*Problem description*
Your answer should be the lines below from the one with "Client: In CDR3, E101" to the one with "Y99N near target D112 and R144.", both included, given again exactly and with nothing added.

(Source data)

+ + +

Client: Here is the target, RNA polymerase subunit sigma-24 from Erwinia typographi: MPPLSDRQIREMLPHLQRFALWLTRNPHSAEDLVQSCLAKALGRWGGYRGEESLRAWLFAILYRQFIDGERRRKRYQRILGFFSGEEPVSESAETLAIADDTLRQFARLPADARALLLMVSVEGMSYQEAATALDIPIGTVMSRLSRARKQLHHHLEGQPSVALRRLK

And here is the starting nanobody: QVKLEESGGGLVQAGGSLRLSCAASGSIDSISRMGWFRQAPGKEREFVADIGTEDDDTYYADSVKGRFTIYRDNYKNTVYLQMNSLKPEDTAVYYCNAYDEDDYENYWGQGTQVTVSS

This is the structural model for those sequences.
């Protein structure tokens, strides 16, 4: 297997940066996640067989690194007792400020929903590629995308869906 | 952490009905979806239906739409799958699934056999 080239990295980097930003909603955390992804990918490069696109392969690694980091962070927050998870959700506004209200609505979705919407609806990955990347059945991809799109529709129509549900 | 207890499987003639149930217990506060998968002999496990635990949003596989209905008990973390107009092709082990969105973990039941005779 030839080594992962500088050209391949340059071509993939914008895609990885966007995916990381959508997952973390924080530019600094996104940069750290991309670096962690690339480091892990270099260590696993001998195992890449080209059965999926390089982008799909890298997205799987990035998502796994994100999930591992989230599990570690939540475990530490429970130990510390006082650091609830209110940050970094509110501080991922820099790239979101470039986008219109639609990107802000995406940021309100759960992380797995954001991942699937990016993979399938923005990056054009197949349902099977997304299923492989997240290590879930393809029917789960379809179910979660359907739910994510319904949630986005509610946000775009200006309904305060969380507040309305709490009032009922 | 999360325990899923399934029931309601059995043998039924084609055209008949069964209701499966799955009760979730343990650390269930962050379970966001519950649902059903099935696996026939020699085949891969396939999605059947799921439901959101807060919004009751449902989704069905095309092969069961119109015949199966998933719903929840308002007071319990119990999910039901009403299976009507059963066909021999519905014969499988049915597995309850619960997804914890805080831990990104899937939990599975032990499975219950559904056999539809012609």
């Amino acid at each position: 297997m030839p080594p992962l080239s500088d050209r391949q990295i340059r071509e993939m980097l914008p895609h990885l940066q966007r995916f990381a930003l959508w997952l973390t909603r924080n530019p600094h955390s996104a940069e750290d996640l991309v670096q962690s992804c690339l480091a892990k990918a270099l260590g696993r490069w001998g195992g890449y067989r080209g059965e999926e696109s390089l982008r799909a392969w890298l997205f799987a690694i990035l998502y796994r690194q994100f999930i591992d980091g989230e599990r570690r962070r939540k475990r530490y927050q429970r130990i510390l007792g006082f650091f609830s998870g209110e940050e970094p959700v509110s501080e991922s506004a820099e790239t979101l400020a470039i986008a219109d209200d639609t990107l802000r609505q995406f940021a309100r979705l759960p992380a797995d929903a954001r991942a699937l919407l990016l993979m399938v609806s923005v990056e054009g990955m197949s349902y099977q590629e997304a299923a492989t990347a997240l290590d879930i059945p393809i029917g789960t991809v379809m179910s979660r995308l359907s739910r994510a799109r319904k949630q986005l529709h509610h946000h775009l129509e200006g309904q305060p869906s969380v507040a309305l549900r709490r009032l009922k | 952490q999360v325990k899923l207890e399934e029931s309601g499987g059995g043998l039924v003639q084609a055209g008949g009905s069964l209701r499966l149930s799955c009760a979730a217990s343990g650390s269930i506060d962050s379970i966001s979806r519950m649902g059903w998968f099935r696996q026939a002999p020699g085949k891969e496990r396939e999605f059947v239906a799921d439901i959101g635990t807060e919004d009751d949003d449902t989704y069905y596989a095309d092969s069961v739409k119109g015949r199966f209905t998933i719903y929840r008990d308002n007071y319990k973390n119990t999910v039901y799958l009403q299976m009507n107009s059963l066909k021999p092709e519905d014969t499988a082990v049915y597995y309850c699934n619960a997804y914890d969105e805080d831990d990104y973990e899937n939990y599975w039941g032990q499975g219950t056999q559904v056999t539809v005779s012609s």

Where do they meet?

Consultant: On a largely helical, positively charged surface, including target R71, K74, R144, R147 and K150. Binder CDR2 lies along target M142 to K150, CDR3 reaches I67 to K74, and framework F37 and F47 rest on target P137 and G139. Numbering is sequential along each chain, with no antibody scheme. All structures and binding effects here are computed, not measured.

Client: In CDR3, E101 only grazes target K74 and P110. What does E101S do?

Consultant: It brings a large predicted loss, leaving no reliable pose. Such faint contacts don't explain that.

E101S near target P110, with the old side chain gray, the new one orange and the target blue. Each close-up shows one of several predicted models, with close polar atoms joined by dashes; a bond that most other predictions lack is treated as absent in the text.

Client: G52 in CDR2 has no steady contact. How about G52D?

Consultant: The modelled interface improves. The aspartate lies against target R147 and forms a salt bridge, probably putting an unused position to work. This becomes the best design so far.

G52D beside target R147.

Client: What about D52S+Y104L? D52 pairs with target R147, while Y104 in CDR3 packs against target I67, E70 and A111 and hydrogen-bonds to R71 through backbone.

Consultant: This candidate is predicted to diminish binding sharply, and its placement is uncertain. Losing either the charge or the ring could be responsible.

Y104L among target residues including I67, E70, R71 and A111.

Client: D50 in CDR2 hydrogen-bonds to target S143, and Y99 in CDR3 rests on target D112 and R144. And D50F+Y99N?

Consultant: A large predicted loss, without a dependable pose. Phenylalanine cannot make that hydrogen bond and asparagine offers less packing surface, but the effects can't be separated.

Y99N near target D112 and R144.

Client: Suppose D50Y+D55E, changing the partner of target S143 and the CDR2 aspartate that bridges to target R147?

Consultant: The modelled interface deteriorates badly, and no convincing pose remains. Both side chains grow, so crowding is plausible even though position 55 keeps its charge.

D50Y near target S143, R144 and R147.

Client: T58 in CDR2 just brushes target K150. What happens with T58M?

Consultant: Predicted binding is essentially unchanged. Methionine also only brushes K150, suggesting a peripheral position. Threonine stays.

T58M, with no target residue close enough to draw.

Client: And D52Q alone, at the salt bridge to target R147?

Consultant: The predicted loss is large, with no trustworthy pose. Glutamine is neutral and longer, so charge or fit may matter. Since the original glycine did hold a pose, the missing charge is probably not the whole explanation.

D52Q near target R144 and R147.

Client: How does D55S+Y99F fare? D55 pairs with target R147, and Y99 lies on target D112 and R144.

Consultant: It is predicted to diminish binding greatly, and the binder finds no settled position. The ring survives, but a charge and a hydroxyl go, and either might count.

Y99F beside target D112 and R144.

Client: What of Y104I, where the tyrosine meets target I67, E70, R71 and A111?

+ + +

*Final answer*
Client: In CDR3, E101 only grazes target K74 and P110. What does E101S do?

Consultant: It brings a large predicted loss, leaving no reliable pose. Such faint contacts don't explain that.

E101S near target P110, with the old side chain gray, the new one orange and the target blue. Each close-up shows one of several predicted models, with close polar atoms joined by dashes; a bond that most other predictions lack is treated as absent in the text.

Client: G52 in CDR2 has no steady contact. How about G52D?

Consultant: The modelled interface improves. The aspartate lies against target R147 and forms a salt bridge, probably putting an unused position to work. This becomes the best design so far.

G52D beside target R147.

Client: What about D52S+Y104L? D52 pairs with target R147, while Y104 in CDR3 packs against target I67, E70 and A111 and hydrogen-bonds to R71 through backbone.

Consultant: This candidate is predicted to diminish binding sharply, and its placement is uncertain. Losing either the charge or the ring could be responsible.

Y104L among target residues including I67, E70, R71 and A111.

Client: D50 in CDR2 hydrogen-bonds to target S143, and Y99 in CDR3 rests on target D112 and R144. And D50F+Y99N?

Consultant: A large predicted loss, without a dependable pose. Phenylalanine cannot make that hydrogen bond and asparagine offers less packing surface, but the effects can't be separated.

Y99N near target D112 and R144.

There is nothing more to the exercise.